Те же черты, что и в России, характеризуют деятельность писателей и составителей статей и сборников, направленных против католиков, жидовствующих и протестантов. Они писались на белорусском языке, с обилием полонизмов; сочинения эти представляют собой в преобладающем большинстве переработку старого полемического материала. Детальное изучение их могло бы представить значительный интерес для характеристики различных сторон религиозного мышления и борьбы умственных течений именно в Белоруссии, но в отношении словесного материала они, кажется, не раздвигают границ самостоятельного творчества.
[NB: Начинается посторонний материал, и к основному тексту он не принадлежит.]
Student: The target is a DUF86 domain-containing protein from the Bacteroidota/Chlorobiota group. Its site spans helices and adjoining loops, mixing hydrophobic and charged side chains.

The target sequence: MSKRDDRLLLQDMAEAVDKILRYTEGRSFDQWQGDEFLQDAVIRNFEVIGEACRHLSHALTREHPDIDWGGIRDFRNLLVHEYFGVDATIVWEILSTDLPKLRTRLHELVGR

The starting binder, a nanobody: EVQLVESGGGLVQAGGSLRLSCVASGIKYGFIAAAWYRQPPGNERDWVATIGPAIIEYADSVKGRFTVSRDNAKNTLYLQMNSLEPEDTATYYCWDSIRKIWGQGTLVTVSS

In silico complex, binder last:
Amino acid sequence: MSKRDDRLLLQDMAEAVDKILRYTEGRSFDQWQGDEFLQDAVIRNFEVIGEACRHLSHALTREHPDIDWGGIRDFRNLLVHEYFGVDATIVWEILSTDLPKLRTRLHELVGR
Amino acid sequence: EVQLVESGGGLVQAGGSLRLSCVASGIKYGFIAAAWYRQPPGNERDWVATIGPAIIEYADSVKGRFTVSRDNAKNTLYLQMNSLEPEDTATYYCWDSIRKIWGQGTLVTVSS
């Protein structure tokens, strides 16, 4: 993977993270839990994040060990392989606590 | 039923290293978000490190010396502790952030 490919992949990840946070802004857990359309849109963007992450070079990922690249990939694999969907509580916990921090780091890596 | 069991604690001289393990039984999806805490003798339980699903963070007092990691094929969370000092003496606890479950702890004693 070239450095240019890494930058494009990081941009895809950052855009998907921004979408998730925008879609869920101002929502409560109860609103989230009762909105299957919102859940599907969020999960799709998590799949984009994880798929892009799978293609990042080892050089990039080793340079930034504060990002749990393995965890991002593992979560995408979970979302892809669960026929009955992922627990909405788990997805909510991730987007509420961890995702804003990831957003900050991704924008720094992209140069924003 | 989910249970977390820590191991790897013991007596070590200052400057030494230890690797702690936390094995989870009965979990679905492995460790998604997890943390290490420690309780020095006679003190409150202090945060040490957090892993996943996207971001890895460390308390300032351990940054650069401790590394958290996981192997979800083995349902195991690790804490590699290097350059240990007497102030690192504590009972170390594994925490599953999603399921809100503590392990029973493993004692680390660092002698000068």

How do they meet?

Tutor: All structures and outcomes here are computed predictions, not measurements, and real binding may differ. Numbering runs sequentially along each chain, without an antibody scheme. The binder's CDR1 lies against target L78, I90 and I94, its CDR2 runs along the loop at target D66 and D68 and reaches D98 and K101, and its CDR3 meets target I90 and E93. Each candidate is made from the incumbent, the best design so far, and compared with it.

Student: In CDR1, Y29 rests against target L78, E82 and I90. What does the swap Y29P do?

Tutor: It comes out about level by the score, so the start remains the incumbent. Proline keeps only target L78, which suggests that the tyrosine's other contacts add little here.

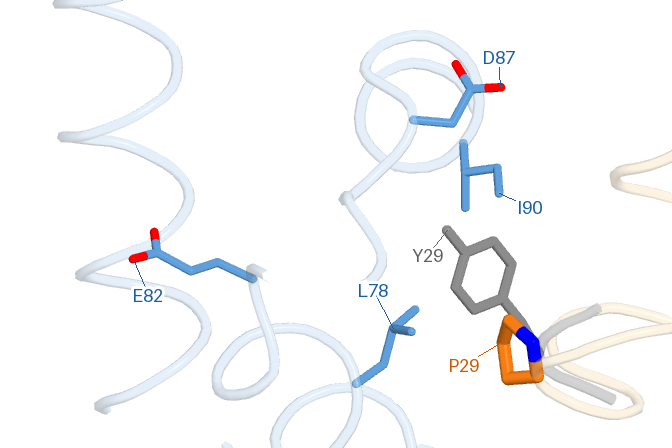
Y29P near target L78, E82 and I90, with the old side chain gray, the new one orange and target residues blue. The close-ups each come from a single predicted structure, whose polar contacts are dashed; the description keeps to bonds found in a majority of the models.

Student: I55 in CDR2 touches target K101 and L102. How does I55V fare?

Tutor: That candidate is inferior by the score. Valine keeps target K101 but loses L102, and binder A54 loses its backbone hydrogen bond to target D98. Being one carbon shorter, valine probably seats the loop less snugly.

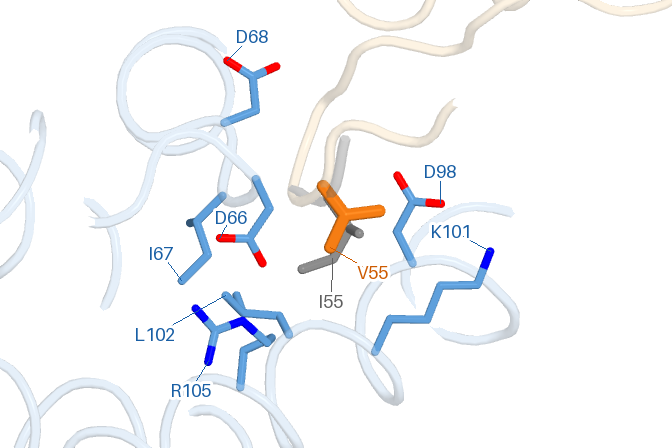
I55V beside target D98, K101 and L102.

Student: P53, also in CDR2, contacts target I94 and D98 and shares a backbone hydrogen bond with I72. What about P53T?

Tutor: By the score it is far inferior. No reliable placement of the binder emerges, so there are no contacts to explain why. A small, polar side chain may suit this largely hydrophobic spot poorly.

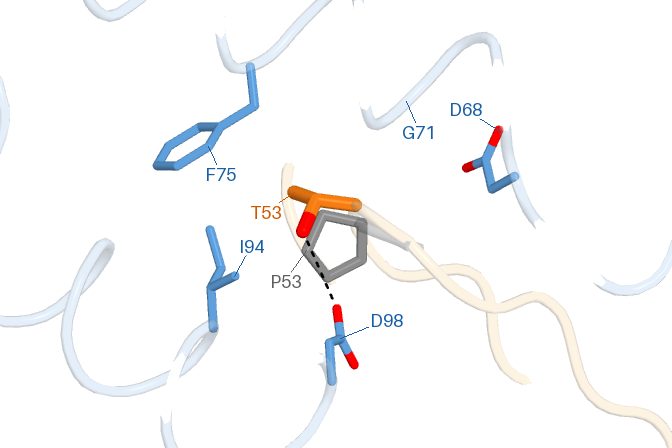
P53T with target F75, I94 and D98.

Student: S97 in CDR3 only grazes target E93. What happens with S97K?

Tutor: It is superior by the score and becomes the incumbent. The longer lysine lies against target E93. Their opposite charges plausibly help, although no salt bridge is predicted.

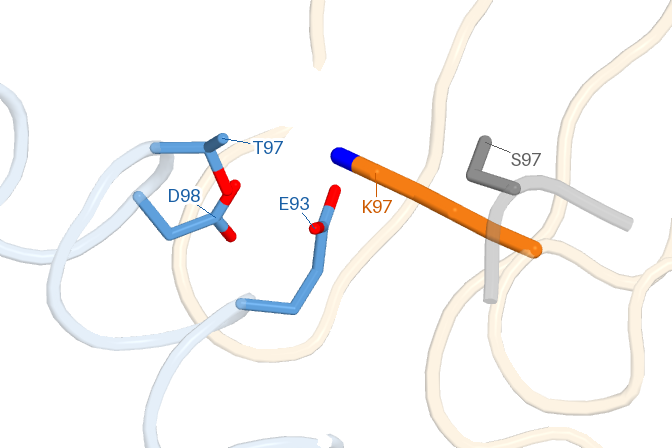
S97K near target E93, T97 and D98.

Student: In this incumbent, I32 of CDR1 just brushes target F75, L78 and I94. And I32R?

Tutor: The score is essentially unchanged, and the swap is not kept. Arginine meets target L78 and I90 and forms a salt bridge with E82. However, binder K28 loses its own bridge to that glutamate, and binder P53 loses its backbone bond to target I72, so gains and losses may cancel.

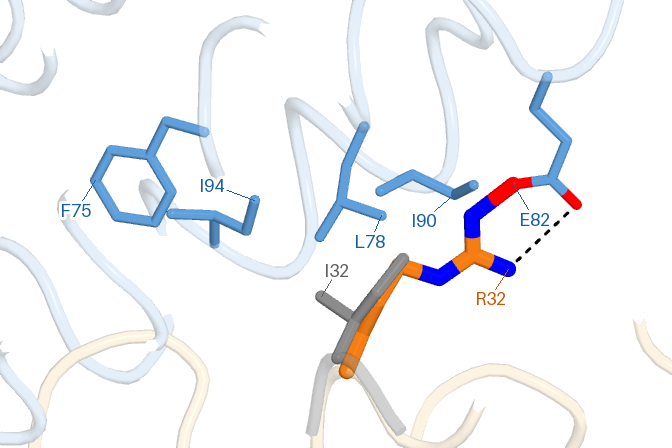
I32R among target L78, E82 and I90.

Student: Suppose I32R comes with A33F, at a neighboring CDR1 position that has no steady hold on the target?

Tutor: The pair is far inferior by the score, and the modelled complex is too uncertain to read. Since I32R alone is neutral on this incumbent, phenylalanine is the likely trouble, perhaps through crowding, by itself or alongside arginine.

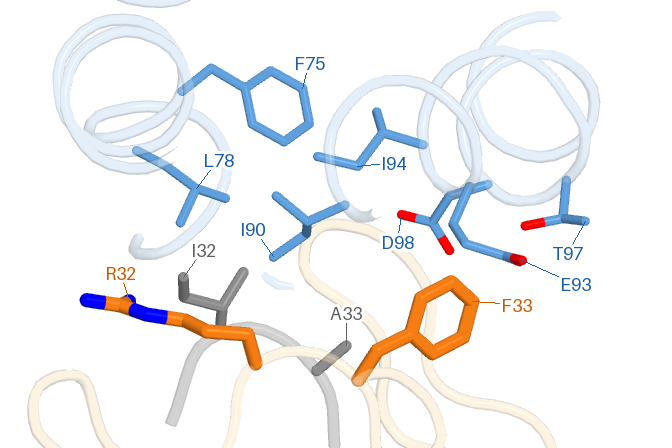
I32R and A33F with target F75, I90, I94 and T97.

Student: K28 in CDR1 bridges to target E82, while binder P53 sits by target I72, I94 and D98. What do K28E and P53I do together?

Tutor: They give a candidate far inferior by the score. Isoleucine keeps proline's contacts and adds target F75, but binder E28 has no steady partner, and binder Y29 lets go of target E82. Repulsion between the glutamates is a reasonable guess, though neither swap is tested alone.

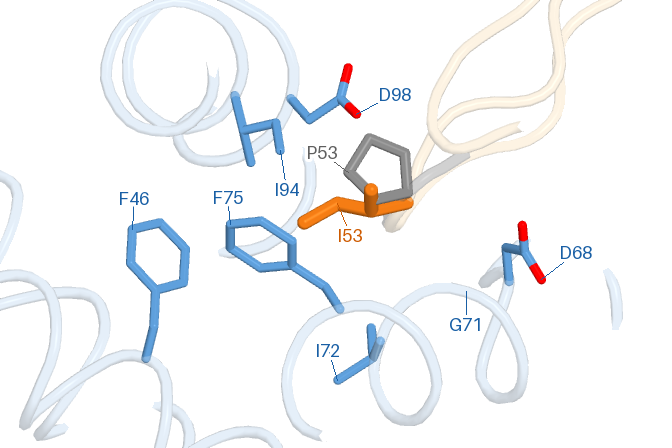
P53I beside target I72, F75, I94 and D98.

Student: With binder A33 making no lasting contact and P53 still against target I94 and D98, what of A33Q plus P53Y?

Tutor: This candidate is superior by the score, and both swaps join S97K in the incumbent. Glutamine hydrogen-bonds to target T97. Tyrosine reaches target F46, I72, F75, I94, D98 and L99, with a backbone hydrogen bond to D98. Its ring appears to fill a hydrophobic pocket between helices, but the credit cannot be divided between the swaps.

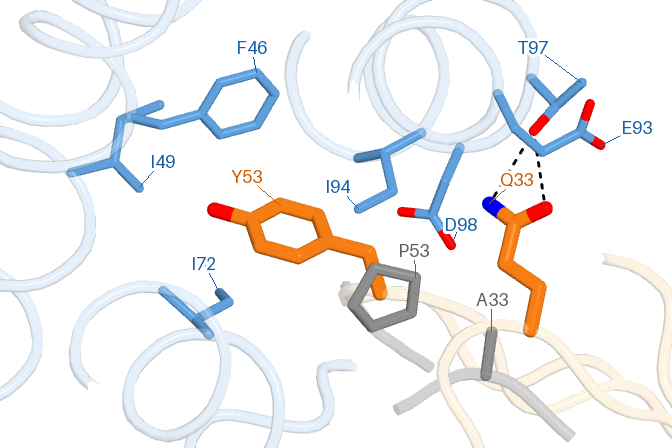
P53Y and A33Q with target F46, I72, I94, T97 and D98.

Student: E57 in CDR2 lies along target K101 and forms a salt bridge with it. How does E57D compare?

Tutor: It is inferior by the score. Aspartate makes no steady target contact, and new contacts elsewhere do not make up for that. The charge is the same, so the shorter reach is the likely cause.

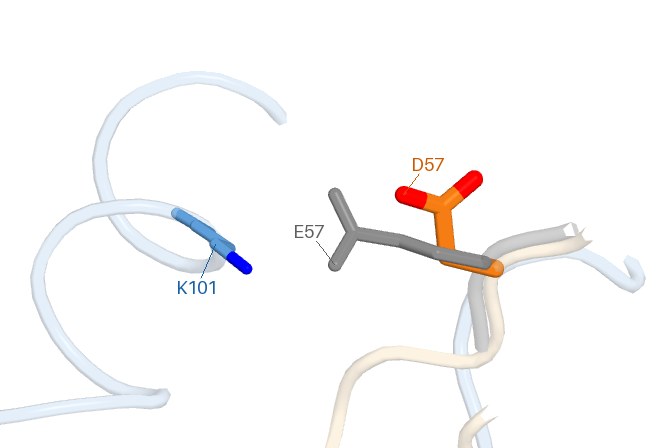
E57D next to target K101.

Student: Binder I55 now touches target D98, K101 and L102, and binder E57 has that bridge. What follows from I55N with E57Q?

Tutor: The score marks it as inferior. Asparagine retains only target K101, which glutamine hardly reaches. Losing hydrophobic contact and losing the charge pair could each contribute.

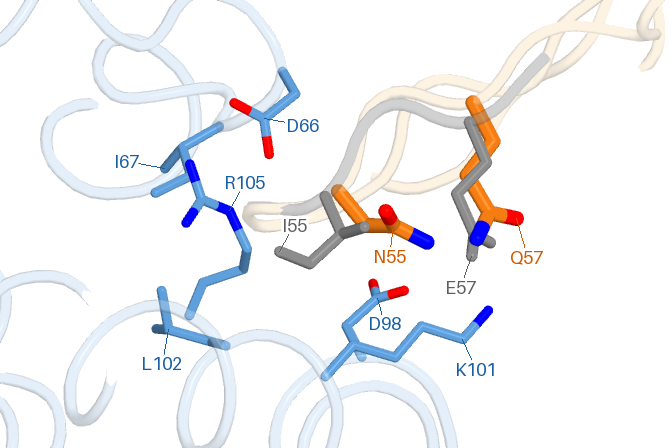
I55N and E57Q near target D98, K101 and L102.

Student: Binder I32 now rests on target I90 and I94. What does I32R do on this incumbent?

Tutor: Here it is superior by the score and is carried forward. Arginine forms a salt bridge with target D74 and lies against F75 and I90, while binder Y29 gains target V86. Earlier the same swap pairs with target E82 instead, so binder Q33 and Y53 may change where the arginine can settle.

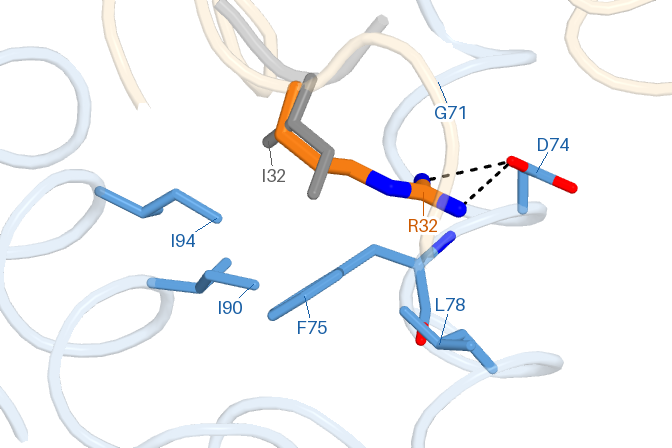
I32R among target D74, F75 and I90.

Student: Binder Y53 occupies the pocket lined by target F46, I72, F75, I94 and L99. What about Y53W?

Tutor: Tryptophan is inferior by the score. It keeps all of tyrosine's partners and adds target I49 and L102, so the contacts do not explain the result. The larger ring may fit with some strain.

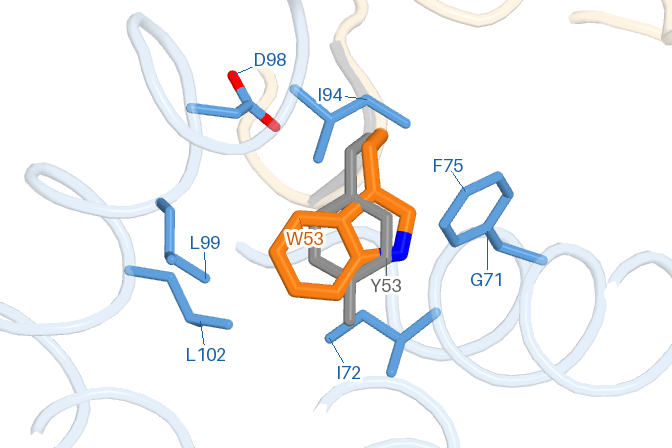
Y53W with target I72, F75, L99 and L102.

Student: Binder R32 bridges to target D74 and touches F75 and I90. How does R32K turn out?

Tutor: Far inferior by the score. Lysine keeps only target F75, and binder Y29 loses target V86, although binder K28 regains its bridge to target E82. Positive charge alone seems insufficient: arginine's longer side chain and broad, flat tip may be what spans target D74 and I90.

Полонизация высшего класса белорусской интеллигенции особенно выступает в произведениях, писанных и печатавшихся латиницей. Живое белорусское слово становится предметом общения и дальнейшего развития в устах мелкой шляхты и крестьянского населения. В литературу оно проникает всюду, где в произведениях сатирических и драматических требуется противопоставить действующим лицам из культурных классов общества — выразителя белорусской сметки, хитрости и юмора. Приводимые Е. Ф. Карским образцы говорят о необыкновенной живучести этих свойств белорусского человека в его слове, остром и метком. Слово это отражает большую гибкость ума и свежесть непосредственного, жизненного восприятия.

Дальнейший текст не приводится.